WASHINGTON — According to the U.S. Department of Agriculture, because market prices are high, producers with corn, grain sorghum, soybeans and/or other oilseed base acres enrolled in USDA’s Direct and Counter-Cyclical Program will not receive partial 2007-crop-year counter-cyclical payments.
Average market price projections are above levels that would trigger these payments.
The 2002 farm bill requires that, if triggered, these payments be made for the 2007 crop after the first six months of the marketing year, which began Sept. 1 for these commodities.
Producers enrolled in the Direct and Counter-Cyclical Program may receive counter-cyclical payments when “effective” prices for eligible commodities are less than their respective “target” prices specified in the 2002 farm bill.

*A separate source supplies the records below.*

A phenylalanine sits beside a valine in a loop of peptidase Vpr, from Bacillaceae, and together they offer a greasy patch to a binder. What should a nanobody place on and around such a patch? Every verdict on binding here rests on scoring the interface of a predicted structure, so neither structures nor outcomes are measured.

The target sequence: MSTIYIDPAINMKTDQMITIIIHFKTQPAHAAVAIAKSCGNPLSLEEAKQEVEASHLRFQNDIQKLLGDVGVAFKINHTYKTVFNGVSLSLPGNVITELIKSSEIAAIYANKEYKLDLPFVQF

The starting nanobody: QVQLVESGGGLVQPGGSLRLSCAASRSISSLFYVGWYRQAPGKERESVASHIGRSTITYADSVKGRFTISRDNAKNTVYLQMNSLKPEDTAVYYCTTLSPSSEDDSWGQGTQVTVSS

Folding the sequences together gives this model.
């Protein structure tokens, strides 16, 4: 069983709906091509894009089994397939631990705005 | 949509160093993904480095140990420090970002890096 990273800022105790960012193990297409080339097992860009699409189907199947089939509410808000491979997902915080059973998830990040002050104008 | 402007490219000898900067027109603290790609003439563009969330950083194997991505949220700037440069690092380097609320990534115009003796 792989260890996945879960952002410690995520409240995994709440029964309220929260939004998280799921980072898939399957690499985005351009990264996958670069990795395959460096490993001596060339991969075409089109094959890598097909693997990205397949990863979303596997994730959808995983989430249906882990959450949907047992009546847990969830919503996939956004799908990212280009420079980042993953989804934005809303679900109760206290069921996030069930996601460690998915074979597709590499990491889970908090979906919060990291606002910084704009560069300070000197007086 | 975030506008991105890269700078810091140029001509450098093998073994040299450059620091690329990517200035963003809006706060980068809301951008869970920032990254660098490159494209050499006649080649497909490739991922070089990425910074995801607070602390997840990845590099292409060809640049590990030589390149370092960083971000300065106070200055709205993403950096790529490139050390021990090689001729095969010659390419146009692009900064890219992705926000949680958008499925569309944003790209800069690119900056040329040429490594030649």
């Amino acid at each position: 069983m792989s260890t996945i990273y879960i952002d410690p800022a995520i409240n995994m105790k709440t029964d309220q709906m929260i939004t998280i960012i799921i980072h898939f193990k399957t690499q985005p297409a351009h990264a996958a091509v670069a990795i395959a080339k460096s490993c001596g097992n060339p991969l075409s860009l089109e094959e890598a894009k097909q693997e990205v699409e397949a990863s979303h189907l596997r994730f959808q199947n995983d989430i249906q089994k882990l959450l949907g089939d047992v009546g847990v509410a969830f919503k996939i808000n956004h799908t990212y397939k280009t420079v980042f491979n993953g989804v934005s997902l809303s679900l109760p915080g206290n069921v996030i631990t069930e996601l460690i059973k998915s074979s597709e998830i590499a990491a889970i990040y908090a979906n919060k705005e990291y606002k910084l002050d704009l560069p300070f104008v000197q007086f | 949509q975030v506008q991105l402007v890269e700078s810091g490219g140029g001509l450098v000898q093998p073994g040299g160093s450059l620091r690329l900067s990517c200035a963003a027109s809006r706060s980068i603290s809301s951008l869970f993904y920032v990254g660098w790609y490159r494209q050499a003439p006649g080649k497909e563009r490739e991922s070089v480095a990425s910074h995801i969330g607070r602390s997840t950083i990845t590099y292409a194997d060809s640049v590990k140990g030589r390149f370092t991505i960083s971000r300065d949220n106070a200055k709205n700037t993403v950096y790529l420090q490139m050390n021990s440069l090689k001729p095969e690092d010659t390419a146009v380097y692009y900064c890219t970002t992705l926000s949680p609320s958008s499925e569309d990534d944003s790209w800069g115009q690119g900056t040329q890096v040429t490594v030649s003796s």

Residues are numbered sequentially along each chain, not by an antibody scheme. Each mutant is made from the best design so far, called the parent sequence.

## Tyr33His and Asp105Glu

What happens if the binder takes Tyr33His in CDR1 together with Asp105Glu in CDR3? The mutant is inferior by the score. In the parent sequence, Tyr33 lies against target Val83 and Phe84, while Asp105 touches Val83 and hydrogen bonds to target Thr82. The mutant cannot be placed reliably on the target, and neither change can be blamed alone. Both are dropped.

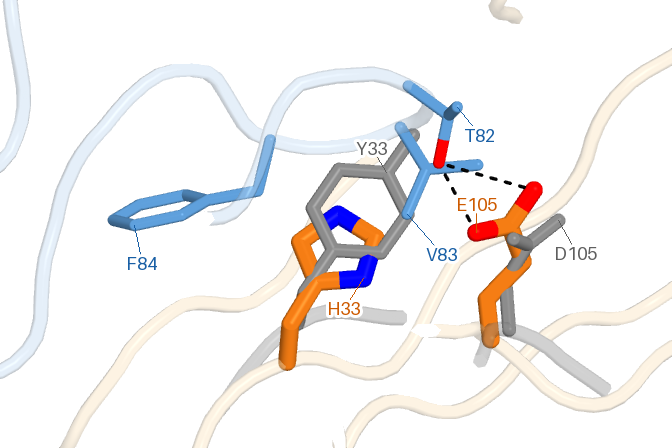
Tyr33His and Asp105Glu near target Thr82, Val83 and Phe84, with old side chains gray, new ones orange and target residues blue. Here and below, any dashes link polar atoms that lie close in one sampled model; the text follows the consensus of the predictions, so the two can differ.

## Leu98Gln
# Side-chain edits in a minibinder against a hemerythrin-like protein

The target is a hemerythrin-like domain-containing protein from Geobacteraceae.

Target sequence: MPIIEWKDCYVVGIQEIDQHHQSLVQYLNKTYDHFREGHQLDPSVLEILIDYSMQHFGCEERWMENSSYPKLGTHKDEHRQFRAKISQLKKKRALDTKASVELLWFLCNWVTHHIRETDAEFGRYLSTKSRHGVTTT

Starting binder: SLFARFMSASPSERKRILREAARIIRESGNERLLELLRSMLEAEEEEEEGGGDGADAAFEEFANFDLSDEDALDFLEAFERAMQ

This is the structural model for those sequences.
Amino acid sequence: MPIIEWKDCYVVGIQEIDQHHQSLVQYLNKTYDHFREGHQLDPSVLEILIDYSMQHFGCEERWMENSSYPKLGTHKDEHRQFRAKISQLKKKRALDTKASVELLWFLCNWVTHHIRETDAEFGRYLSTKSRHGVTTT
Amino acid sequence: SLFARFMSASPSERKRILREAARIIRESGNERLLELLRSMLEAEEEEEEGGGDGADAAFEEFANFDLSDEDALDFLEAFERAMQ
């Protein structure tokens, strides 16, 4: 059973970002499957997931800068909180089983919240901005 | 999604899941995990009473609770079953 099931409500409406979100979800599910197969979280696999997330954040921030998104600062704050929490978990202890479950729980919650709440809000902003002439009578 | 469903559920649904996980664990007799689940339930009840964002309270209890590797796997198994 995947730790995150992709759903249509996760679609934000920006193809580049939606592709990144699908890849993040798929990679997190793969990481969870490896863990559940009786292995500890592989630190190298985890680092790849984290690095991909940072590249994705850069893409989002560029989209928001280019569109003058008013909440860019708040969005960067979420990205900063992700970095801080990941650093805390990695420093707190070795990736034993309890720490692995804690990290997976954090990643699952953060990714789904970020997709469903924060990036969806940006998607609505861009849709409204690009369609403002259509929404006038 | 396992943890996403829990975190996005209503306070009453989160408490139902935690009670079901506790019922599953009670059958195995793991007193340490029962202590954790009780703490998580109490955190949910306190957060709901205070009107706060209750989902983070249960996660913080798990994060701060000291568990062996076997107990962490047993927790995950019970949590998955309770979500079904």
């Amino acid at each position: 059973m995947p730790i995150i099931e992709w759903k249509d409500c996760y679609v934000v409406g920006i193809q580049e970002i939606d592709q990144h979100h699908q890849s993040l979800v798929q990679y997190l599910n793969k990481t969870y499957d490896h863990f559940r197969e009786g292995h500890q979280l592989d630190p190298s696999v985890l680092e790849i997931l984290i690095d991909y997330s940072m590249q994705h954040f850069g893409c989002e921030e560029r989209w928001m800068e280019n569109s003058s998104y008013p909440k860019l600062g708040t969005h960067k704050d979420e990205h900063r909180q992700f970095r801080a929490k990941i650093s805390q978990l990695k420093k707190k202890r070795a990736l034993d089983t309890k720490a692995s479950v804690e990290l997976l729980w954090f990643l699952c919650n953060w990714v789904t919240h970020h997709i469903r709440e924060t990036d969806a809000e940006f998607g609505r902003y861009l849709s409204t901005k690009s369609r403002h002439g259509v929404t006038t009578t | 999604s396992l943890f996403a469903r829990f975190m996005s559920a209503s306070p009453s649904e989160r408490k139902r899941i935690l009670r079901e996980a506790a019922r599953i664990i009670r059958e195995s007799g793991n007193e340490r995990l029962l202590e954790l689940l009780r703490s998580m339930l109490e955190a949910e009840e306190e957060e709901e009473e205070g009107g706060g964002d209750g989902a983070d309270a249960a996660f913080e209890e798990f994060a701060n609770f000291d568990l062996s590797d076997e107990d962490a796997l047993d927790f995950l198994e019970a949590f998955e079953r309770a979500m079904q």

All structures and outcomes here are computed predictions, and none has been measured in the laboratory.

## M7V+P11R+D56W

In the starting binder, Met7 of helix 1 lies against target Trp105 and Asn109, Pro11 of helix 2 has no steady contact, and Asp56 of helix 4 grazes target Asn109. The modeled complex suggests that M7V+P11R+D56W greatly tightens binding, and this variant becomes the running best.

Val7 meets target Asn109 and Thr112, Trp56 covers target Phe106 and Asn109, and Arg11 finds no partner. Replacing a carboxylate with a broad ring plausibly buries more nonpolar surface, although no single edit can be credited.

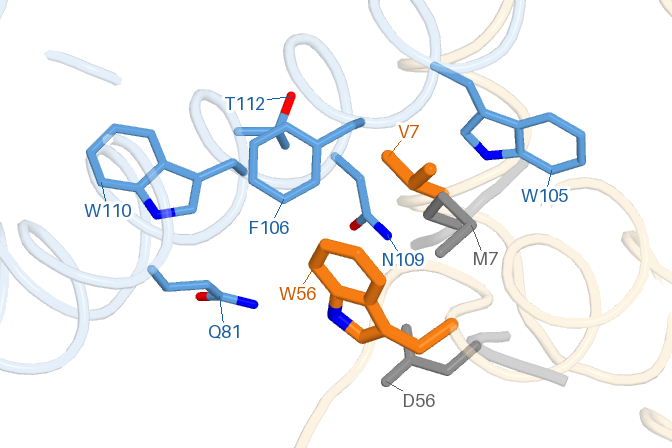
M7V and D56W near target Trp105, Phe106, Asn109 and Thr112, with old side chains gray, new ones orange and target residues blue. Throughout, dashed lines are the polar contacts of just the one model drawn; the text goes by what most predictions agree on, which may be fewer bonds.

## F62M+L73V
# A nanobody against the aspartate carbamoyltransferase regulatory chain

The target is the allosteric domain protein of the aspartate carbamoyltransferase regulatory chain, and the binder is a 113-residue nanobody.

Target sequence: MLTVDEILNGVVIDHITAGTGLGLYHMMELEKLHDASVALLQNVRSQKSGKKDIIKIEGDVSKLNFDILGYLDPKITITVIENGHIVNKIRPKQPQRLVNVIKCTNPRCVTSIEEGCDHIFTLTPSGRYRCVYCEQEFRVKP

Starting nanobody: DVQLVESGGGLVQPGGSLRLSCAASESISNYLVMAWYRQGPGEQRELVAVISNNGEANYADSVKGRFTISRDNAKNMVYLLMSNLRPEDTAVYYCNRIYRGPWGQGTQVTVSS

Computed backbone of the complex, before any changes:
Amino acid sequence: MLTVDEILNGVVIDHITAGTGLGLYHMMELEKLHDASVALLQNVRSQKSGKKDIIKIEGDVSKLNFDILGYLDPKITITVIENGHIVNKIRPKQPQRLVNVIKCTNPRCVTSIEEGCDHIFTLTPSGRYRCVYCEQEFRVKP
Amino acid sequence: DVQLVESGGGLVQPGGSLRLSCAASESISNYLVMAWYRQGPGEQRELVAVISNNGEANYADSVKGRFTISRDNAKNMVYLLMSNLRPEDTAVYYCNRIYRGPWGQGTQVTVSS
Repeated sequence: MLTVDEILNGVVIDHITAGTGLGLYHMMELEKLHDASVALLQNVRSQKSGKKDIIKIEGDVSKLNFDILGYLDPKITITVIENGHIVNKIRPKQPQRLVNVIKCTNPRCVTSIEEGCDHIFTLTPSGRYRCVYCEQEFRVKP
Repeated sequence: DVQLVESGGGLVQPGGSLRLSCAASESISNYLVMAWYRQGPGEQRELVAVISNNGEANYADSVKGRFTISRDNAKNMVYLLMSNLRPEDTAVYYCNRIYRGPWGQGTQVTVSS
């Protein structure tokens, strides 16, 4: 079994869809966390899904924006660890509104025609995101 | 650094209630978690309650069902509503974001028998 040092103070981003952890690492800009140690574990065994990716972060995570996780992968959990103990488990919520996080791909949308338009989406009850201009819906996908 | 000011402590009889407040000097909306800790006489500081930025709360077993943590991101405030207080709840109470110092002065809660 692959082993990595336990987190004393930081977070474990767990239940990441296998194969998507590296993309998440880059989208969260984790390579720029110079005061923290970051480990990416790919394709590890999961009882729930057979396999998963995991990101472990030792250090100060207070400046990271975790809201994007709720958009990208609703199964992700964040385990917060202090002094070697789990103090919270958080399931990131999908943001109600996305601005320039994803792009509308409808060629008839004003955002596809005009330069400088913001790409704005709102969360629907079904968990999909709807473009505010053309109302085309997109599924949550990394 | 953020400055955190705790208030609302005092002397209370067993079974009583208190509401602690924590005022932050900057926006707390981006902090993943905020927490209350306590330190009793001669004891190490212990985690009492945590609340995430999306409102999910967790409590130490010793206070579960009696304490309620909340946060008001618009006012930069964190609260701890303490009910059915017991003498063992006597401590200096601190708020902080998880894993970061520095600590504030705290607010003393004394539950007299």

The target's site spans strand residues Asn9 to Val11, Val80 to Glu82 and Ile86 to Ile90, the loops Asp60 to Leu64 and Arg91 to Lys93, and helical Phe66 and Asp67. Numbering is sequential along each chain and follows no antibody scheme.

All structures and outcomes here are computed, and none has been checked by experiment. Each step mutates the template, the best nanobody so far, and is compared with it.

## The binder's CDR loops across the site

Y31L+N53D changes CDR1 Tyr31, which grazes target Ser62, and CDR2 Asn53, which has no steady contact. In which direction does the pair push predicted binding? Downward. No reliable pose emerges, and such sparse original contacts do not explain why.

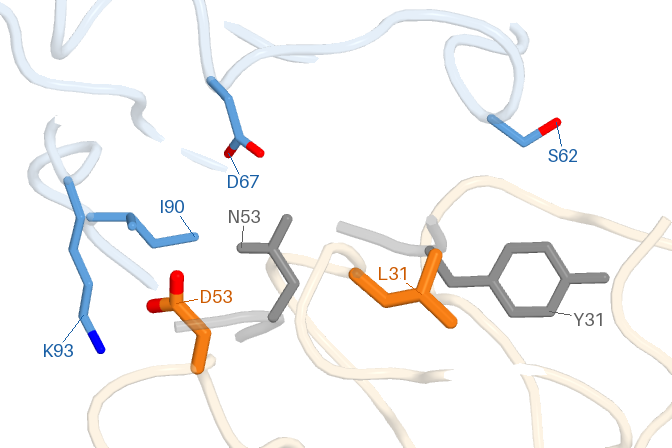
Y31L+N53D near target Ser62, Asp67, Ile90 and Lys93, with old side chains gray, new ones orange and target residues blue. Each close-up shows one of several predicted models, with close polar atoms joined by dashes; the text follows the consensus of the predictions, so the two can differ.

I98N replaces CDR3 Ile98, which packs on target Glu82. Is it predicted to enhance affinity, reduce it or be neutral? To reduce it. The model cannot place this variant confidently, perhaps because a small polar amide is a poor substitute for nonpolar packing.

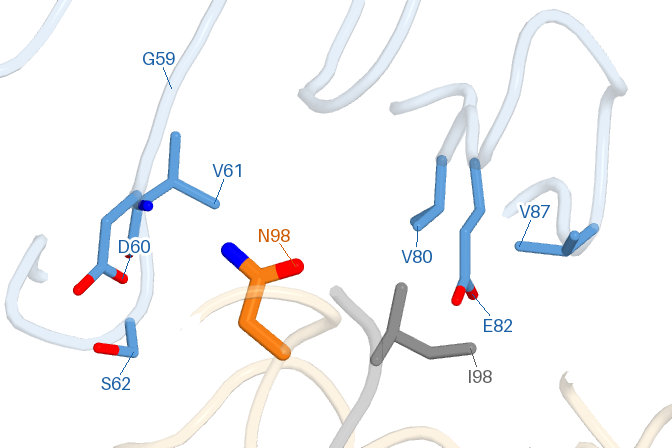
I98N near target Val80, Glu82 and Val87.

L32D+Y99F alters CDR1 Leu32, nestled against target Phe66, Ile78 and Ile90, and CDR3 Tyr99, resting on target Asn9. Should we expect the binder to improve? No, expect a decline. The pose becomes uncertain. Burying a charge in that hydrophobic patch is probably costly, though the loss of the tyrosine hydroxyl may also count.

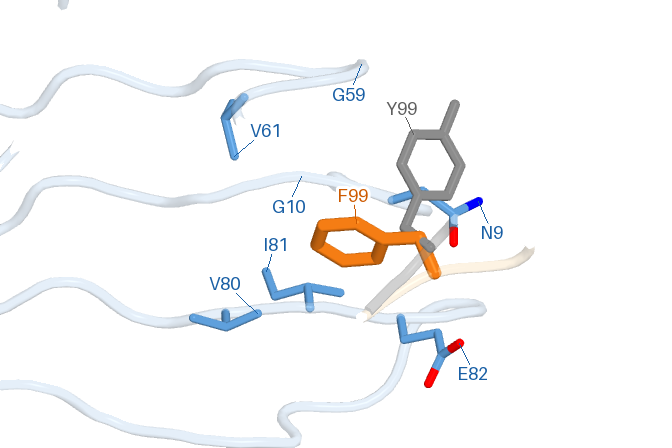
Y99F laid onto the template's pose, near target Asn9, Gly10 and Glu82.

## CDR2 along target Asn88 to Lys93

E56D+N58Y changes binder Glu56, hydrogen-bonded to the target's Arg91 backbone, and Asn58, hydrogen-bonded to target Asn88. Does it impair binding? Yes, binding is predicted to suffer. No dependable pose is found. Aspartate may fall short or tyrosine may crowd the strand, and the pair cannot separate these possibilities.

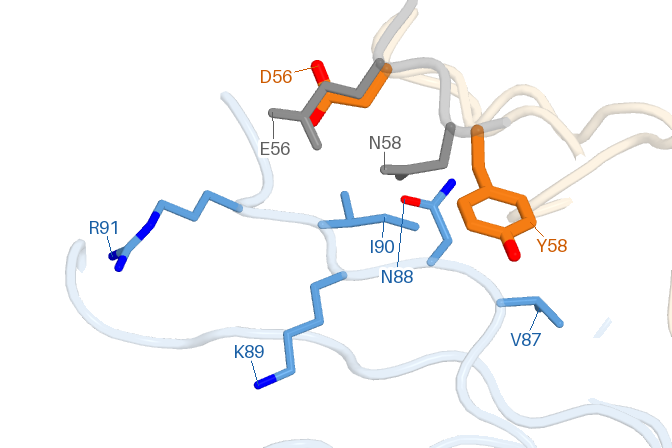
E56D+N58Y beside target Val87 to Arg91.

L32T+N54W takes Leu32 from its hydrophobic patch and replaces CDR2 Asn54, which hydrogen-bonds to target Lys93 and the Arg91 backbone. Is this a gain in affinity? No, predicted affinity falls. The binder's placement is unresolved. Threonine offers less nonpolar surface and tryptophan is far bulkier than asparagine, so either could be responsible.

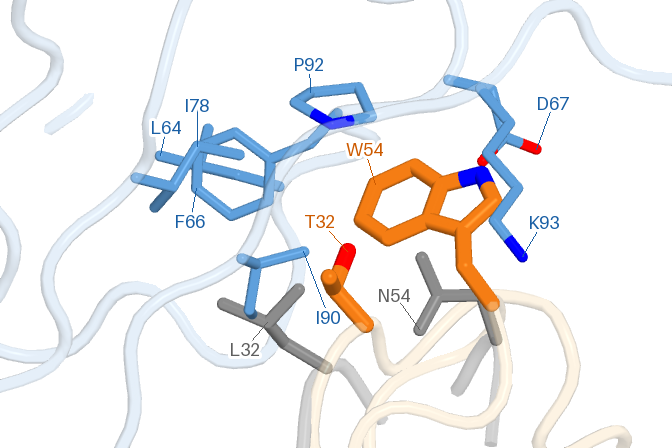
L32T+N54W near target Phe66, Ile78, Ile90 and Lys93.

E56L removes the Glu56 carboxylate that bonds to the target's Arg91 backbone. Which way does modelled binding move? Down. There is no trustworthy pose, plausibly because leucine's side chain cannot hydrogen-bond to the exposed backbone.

USDA calculates counter-cyclical payments based on historical base acreage and payment yields, not current production.
For the 2007 crop, USDA is to make the final calculation after the end of the marketing year. The average price for the marketing year will be available Sept. 29.
Current market price projections for the 2007 crop are above the price levels that trigger these payments by 70 percent for corn, 76 percent for grain sorghum and 94 percent for soybeans.
USDA calculated counter-cyclical payment rates for these commodities using the February World Agricultural Supply and Demand Estimates, which was released Feb. 8.
USDA’s World Agricultural Outlook Board issues the estimate reports, which provide the most current supply-and-demand forecasts available.
USDA said Dec. 3, 2007, that producers who are enrolled in the direct and counter-cyclical program and have wheat, barley and/or oats base acres would not receive partial counter-cyclical payments because average market price projections for those commodities exceeded levels that trigger these payments.
The 2002 farm bill requires that any overpayments to producers must be repaid.